*** Opening of MATERIAL FOR THE TASK ***
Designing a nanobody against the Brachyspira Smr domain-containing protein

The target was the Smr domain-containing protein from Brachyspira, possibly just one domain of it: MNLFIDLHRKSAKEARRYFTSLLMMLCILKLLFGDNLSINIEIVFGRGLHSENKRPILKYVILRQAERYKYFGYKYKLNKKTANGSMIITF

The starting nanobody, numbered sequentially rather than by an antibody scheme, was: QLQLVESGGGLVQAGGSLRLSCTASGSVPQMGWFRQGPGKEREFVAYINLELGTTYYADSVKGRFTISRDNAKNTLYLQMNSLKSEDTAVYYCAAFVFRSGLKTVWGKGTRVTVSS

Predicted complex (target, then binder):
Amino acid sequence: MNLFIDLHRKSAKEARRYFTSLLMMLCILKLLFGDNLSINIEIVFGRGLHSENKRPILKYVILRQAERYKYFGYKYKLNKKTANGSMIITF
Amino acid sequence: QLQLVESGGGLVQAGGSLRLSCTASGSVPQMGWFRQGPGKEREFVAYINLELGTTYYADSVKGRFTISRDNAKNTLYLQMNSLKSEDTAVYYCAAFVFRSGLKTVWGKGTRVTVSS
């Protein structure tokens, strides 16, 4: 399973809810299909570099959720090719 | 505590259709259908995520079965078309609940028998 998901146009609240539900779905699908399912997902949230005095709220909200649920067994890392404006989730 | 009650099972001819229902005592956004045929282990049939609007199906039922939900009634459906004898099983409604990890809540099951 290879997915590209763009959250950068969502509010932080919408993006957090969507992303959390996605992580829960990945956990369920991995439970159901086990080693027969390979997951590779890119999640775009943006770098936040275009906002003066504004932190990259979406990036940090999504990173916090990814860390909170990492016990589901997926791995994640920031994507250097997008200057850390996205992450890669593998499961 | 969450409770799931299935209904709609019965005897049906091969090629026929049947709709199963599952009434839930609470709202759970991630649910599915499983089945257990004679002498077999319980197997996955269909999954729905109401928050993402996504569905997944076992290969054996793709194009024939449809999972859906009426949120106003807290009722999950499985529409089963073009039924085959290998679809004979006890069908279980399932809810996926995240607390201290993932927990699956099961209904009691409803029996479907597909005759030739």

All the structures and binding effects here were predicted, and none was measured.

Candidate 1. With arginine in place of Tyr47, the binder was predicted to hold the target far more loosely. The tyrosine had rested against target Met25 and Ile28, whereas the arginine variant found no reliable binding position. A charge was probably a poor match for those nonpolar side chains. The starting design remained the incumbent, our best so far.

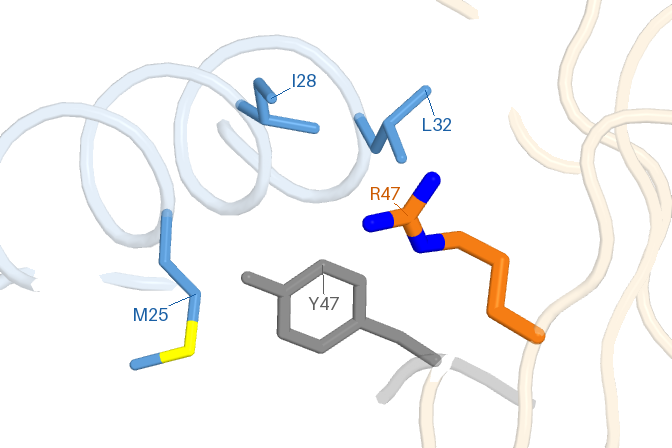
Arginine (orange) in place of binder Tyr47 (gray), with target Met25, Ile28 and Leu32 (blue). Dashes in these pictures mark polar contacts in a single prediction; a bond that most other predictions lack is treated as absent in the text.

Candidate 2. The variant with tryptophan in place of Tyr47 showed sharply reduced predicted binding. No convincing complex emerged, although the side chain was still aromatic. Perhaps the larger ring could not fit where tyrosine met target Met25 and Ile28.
*** Close of MATERIAL FOR THE TASK ***
▶ TASK DIRECTIONS
Please write out all the data again word for word, but not the pictures.

▶ FINISHED TASK
Designing a nanobody against the Brachyspira Smr domain-containing protein

The target was the Smr domain-containing protein from Brachyspira, possibly just one domain of it: MNLFIDLHRKSAKEARRYFTSLLMMLCILKLLFGDNLSINIEIVFGRGLHSENKRPILKYVILRQAERYKYFGYKYKLNKKTANGSMIITF

The starting nanobody, numbered sequentially rather than by an antibody scheme, was: QLQLVESGGGLVQAGGSLRLSCTASGSVPQMGWFRQGPGKEREFVAYINLELGTTYYADSVKGRFTISRDNAKNTLYLQMNSLKSEDTAVYYCAAFVFRSGLKTVWGKGTRVTVSS

Predicted complex (target, then binder):
Amino acid sequence: MNLFIDLHRKSAKEARRYFTSLLMMLCILKLLFGDNLSINIEIVFGRGLHSENKRPILKYVILRQAERYKYFGYKYKLNKKTANGSMIITF
Amino acid sequence: QLQLVESGGGLVQAGGSLRLSCTASGSVPQMGWFRQGPGKEREFVAYINLELGTTYYADSVKGRFTISRDNAKNTLYLQMNSLKSEDTAVYYCAAFVFRSGLKTVWGKGTRVTVSS
């Protein structure tokens, strides 16, 4: 399973809810299909570099959720090719 | 505590259709259908995520079965078309609940028998 998901146009609240539900779905699908399912997902949230005095709220909200649920067994890392404006989730 | 009650099972001819229902005592956004045929282990049939609007199906039922939900009634459906004898099983409604990890809540099951 290879997915590209763009959250950068969502509010932080919408993006957090969507992303959390996605992580829960990945956990369920991995439970159901086990080693027969390979997951590779890119999640775009943006770098936040275009906002003066504004932190990259979406990036940090999504990173916090990814860390909170990492016990589901997926791995994640920031994507250097997008200057850390996205992450890669593998499961 | 969450409770799931299935209904709609019965005897049906091969090629026929049947709709199963599952009434839930609470709202759970991630649910599915499983089945257990004679002498077999319980197997996955269909999954729905109401928050993402996504569905997944076992290969054996793709194009024939449809999972859906009426949120106003807290009722999950499985529409089963073009039924085959290998679809004979006890069908279980399932809810996926995240607390201290993932927990699956099961209904009691409803029996479907597909005759030739």

All the structures and binding effects here were predicted, and none was measured.

Candidate 1. With arginine in place of Tyr47, the binder was predicted to hold the target far more loosely. The tyrosine had rested against target Met25 and Ile28, whereas the arginine variant found no reliable binding position. A charge was probably a poor match for those nonpolar side chains. The starting design remained the incumbent, our best so far.

Arginine (orange) in place of binder Tyr47 (gray), with target Met25, Ile28 and Leu32 (blue). Dashes in these pictures mark polar contacts in a single prediction; a bond that most other predictions lack is treated as absent in the text.

Candidate 2. The variant with tryptophan in place of Tyr47 showed sharply reduced predicted binding. No convincing complex emerged, although the side chain was still aromatic. Perhaps the larger ring could not fit where tyrosine met target Met25 and Ile28.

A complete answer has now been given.